FS: This issue is one of those introspective installments I always enjoy, which usually involves doing some self-reflection. While there is plenty of action to move the plot forward, why was this an appropriate place for this chapter to fall?
TK: We’re halfway at the end of the story of the first year of Batman. We had “I Am Gotham” and we’re in “I Am Suicide” and we’ll have “I Am Bane” to conclude the trilogy I’m writing. So I think it’s good to delve into where Bruce is emotionally since we’re halfway through this journey.
FS: Focusing on Bane for just a second, the man is such an iconic character at this point, with numerous iterations across so many media. What is it about Bane that calls to you as a writer and made you feel like you had a new dimension to add to his legacy?
TK: It comes from a conversation with Andy Khouri, who was my editor on The Omega Men. It was before I was writing Batman. He said that Bane is the best villain ever and I said, “Are you crazy?” [laughs] Andy said to look at his origin: For 17 years, Bane was in the same prison cell. At night, it was flooded, so he had to tread water for eight hours while fish bit at him.
And I was like, “That’s his origin? This Conan the Barbarian-like survival?” I couldn’t do that for two days and he does that for 17 years. [laughs] That’s what got me. That’s the most badass thing I’ve ever heard! [laughs] So I went back and read the Chuck Dixon comics where those stories came from. I was like, “This is amazing!”
That’s what drew me to the character. Bane could be Batman. And when you have a character who could be Batman, there’s something there.
FS: We know so much about the backstory of what Bruce did following his parents’ murder and his vow to wage war on the criminal element has an almost mythological feel to it. In this issue, however, you address a despondent young Bruce considering suicide. It works really well, especially in the context of who Bruce sees himself to be as an adult. Was this an effort to further humanize the face behind the legend?
TK: To me, it’s making literal something that a lot of writers before me have put into Batman, especially Scott Snyder, Steve Englehart, and Bill Finger. It’s this idea that Bruce Wayne is the mask and Batman is the true character and, in some ways, Bruce Wayne died when he made that vow to wage war on crime.

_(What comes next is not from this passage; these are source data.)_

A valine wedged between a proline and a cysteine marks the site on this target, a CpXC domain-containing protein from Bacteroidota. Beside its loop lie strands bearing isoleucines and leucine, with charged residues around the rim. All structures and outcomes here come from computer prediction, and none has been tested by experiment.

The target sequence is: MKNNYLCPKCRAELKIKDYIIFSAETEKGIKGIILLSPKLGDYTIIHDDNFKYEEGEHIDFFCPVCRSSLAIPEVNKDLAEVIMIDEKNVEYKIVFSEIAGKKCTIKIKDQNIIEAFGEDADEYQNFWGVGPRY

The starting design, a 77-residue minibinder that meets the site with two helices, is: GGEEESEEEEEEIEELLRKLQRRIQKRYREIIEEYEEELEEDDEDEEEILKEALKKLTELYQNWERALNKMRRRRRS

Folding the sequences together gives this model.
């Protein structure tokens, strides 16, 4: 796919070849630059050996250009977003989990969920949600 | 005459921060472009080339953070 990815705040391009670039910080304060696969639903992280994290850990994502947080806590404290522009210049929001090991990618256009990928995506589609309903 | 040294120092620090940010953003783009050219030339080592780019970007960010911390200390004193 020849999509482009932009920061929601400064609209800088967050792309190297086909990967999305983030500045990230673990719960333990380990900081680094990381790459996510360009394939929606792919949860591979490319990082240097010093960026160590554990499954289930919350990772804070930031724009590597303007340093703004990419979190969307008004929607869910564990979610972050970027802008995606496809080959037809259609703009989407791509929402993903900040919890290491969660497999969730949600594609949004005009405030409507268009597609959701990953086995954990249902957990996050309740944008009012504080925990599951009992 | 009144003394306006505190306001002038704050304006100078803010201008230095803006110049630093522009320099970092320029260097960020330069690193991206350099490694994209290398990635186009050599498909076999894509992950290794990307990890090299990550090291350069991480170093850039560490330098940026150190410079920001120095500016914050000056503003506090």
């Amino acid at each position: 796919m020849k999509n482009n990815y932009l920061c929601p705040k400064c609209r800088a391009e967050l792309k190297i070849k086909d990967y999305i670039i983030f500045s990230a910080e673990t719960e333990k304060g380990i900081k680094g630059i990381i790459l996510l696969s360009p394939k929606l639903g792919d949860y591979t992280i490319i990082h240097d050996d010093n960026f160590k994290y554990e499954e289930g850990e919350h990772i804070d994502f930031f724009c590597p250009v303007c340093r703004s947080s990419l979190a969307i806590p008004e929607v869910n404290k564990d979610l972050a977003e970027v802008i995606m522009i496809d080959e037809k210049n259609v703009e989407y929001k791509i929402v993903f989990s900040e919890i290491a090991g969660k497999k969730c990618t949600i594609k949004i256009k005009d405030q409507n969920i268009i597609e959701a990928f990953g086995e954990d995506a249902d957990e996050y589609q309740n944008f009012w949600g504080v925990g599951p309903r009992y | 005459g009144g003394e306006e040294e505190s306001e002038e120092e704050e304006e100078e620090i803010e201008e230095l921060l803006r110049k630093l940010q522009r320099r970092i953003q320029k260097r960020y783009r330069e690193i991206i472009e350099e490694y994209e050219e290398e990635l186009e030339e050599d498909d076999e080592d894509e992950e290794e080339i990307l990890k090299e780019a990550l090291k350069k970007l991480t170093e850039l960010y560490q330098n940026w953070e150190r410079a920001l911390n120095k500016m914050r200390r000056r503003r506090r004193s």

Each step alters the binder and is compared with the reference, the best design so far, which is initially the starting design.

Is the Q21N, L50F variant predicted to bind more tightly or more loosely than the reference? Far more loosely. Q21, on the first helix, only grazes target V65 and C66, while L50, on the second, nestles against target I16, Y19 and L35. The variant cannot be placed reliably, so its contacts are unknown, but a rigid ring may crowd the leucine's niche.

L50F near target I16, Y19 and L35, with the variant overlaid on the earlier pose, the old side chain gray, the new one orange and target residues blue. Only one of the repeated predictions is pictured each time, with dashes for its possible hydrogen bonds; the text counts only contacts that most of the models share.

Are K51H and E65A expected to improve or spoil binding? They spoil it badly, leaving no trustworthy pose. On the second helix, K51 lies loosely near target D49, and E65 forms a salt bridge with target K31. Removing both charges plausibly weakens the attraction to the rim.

And it makes it personal. I think a lot of people who come to comics come to them as outsiders of society. I don’t know why comics attract people who don’t fit in. I know I’m one of those people. I don’t know what it is about panels and punching that does that. I know a lot of them have had these thoughts that they’re utterly alone in the world and don’t deserve to exist. Batman has been there with you. What got him out of that, what saved his life, was giving his life to a cause greater than himself. And that cause was fighting criminals and saving people.
To me, it is building on the legacy of who Batman is and adding my personal touch. I think that’s my job as the writer of Batman.
FS: Is there anything you can tease about issue #13?
TK: My editor called me after he read the issue and said, “Tom, readers’ jaws are going to be on the floor.” I don’t know if that’s a good thing or a bad thing. [laughs]
Batman #12, written by Tom King with Mikel Janin on art, is on sale now from DC Comics. Issue #13 will go on sale next Wednesday, December 21.
From the official issue description of Batman #12:
“I AM SUICIDE” part four! As Bane decimates Batman’s team, the Dark Knight must decide how far he’s willing to go—and who he’s willing to sacrifice—for those he left in Gotham City.